林昭笑着抬头,“皇上,若论罪当株,第一个受牵连的,怕就是皇上。”
第六十七章
同宗同族,株连九族第一个受牵连的,自然是嬴烙。
嬴烙往后退了一步,盯着林昭,“你这话什么意思,林昭!你知不知道你现在说的话能让朕立刻杀了你!”
杀了他,当然可以。
抬眼盯着嬴烙,林昭不紧不慢将一直戴在身上的东西拿出来,“皇上自幼长在宫中,又是皇上认定的太子人选,不会连这东西都认不出吧。”
一块玉佩,是只有皇室才有的玉佩。
嬴烙紧紧盯着林昭,忽地笑出声。他喜欢的人是他哥哥,这算什么?这算什么!嬴烙背过身,不愿意再看林昭一眼。
“你知道,我可以现在就杀了你,然后一切就像是没发生过一样。”
“到了这个时候,你心里想的还是这个位置,皇上,天下百姓在你心里究竟有几分重,西凉虎视眈眈,战事一触即发,你却一心对付藩阳王府,难道你不知道一旦藩阳王府失势,那秦国上下,没有人能挡得住西凉的铁骑。”
“顾知安顾知安!你心里只有他!”
嬴烙怒道:“林昭,你到底在想什么!身为嬴家的人,你却处处替顾家着想,功高震主如今藩阳王府已经不把我放在眼里,你还替他们说话,你这个兄长自问事情发展到这个地步没有半点责任?!”
“罔顾伦常,任由我对你的依赖变质,到了现在你告诉我你的身份,你还替顾知安说话,难道偌大的秦国除了顾知安外,就真无可用之人吗!”
林昭眼神一动,垂眸不语。
这是他一直纵容嬴烙的原因,一直护着嬴烙的原因。先帝临终前唯一的请求就是保守秘密,辅佐嬴烙成就一代统一大业。
他和张之蕴苦守这个秘密多年,若不是嬴烙越发过分,竟然企图用他来控制藩阳王府,逼迫顾知安,他从未想过自己一手教出来的人,竟然成了这个品行,和他完全不同。

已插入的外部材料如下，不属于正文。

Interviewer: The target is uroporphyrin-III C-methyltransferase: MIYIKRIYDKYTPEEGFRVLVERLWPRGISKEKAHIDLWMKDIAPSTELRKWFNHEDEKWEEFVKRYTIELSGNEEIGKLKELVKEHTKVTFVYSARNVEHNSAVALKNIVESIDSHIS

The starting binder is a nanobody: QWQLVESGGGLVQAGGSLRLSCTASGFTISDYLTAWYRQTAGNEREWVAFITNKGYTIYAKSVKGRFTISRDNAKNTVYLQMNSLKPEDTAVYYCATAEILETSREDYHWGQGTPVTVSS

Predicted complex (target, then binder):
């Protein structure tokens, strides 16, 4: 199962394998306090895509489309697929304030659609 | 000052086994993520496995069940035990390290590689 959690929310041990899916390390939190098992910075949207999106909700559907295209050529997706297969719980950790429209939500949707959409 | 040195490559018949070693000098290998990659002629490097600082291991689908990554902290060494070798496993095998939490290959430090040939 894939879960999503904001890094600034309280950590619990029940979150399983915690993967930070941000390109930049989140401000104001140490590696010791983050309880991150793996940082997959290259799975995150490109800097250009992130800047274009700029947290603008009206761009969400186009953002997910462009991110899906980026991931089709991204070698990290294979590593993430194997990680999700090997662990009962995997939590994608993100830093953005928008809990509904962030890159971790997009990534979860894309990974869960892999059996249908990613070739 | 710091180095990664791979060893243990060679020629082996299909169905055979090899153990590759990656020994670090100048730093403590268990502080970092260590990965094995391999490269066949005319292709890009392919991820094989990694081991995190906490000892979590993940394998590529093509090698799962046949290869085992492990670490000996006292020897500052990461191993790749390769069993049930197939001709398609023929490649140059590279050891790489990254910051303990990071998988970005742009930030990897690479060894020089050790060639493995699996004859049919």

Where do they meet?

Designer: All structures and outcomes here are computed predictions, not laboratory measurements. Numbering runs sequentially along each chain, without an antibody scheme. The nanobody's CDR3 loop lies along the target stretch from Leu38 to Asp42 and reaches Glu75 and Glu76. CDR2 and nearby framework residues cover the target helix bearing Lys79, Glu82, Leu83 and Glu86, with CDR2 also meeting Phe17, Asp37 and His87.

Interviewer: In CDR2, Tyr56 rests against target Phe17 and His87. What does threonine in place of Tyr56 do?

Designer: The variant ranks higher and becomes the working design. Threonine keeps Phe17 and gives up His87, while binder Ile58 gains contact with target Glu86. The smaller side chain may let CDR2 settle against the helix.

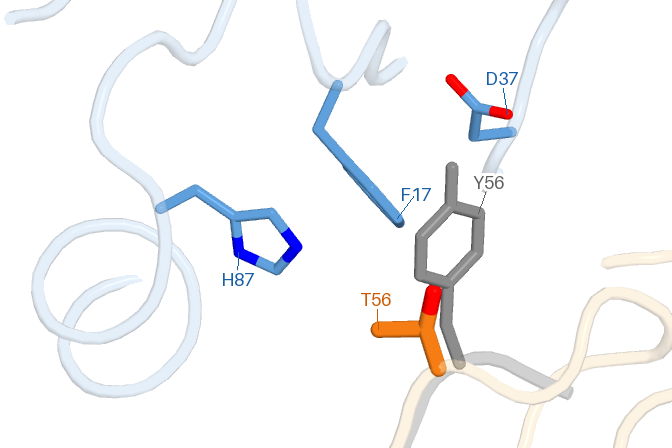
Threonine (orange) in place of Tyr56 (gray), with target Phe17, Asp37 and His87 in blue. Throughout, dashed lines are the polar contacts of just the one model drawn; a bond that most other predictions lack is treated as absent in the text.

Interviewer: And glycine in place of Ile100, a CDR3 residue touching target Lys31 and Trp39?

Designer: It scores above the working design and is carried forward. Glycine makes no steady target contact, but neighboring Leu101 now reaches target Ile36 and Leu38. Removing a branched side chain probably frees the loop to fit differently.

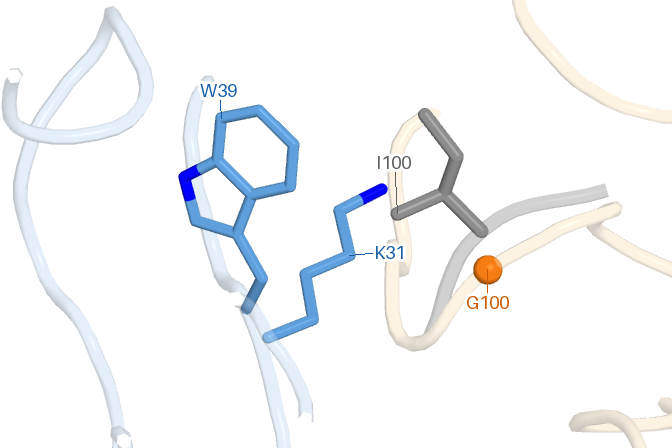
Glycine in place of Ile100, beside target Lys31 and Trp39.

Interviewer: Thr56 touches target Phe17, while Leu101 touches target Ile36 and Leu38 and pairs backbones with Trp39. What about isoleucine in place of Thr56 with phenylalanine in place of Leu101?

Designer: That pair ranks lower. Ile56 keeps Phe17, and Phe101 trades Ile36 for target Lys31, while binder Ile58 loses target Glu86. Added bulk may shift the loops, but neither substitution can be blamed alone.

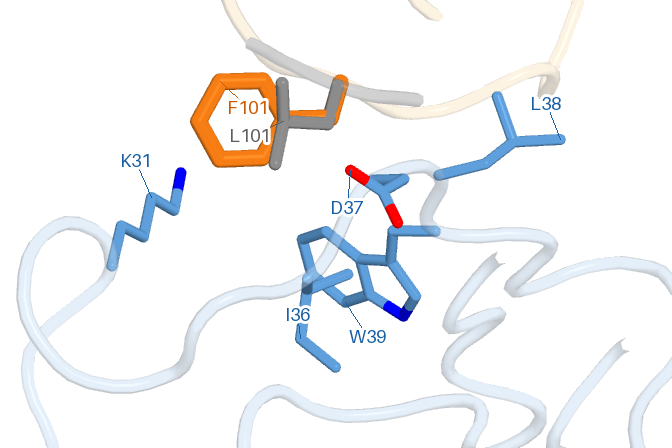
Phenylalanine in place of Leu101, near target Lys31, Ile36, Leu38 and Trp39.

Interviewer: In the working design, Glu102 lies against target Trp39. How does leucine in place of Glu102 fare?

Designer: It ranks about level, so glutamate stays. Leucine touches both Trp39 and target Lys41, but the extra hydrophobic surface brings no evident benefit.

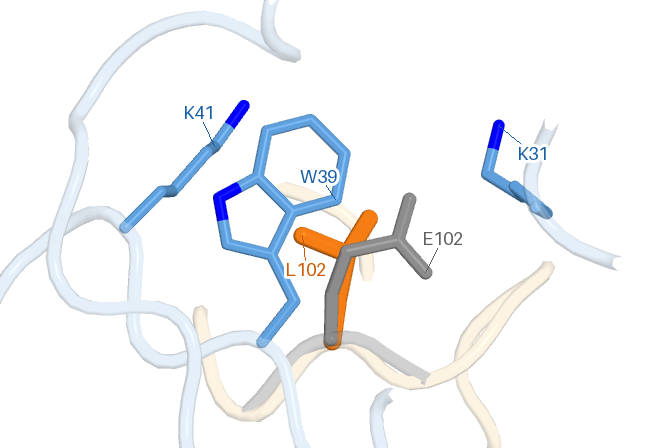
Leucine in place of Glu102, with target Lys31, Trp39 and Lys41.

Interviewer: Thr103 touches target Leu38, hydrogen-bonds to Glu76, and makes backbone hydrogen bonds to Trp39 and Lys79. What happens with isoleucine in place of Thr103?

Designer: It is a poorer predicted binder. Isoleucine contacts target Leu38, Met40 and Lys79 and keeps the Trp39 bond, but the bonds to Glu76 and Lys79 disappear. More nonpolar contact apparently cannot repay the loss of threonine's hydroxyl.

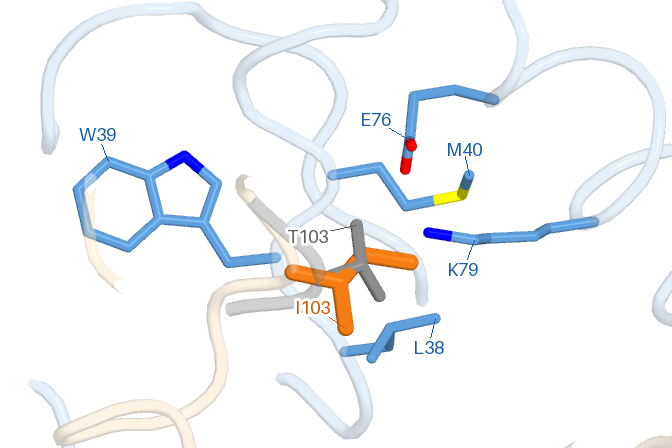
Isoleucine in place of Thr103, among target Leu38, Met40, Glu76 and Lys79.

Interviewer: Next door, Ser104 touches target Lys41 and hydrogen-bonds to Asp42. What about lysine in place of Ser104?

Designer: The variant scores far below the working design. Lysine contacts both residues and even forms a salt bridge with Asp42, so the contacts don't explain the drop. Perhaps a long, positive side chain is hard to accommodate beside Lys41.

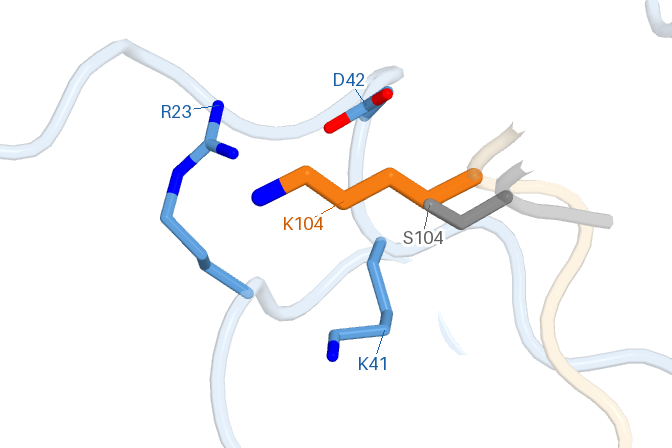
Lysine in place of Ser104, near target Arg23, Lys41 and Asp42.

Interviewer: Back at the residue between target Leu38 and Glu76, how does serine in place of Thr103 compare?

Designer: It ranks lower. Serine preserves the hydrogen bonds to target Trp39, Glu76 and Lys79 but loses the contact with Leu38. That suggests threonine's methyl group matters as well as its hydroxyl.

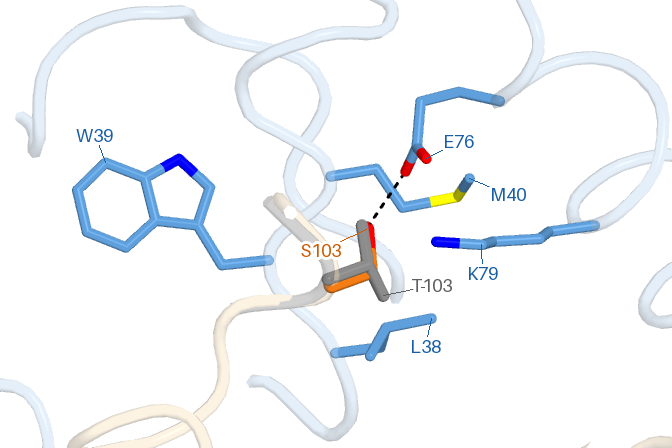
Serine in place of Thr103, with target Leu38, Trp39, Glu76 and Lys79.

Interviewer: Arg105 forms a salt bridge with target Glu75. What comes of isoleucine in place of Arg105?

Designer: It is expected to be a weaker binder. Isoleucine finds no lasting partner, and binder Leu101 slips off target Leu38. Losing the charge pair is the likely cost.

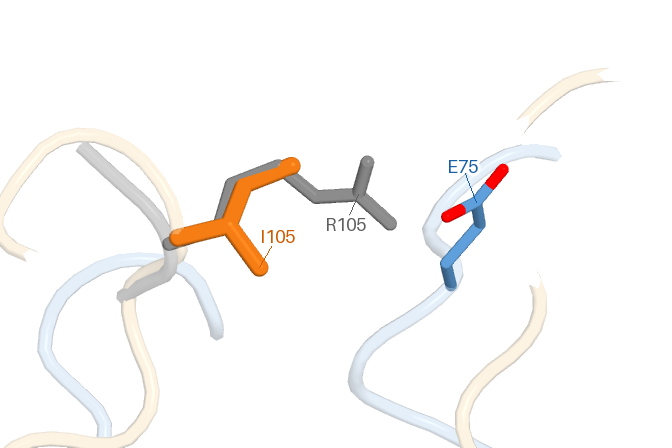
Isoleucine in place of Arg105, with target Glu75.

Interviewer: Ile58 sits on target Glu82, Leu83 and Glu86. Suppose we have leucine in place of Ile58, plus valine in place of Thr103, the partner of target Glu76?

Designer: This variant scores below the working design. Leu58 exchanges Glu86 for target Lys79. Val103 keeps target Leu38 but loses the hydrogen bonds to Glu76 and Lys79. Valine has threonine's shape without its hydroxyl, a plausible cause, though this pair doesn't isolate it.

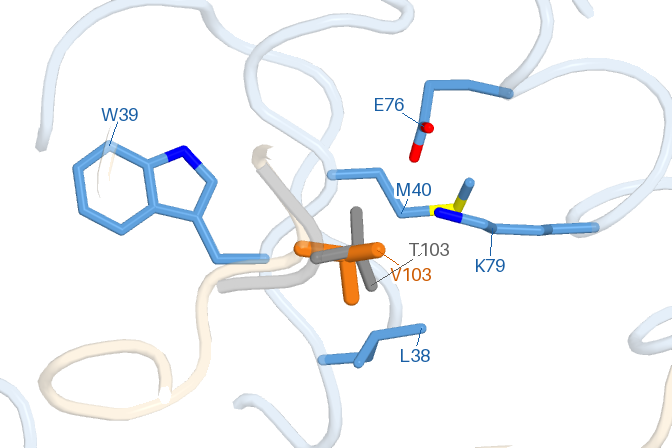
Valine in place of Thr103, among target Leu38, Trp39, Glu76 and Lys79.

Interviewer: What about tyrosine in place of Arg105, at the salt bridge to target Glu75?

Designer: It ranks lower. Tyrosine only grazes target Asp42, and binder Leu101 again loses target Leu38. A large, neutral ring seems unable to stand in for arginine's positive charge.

“你无话可说是因为我说中了,你对我愧疚才会纵容我,林昭,你的心真狠,比石头还硬!”
林昭捏紧了五指,笑了一下看着嬴烙,“那你以为你是如何能安稳坐在这个位置,靠的是你年幼登基还是靠你这些年来下的那些圣旨,黄河水患、顺州县虫灾,饥荒灾民无处可去,西凉五年前挑衅、陈国三年前平定,皇上,这桩桩件件,哪一件是您亲自下令?”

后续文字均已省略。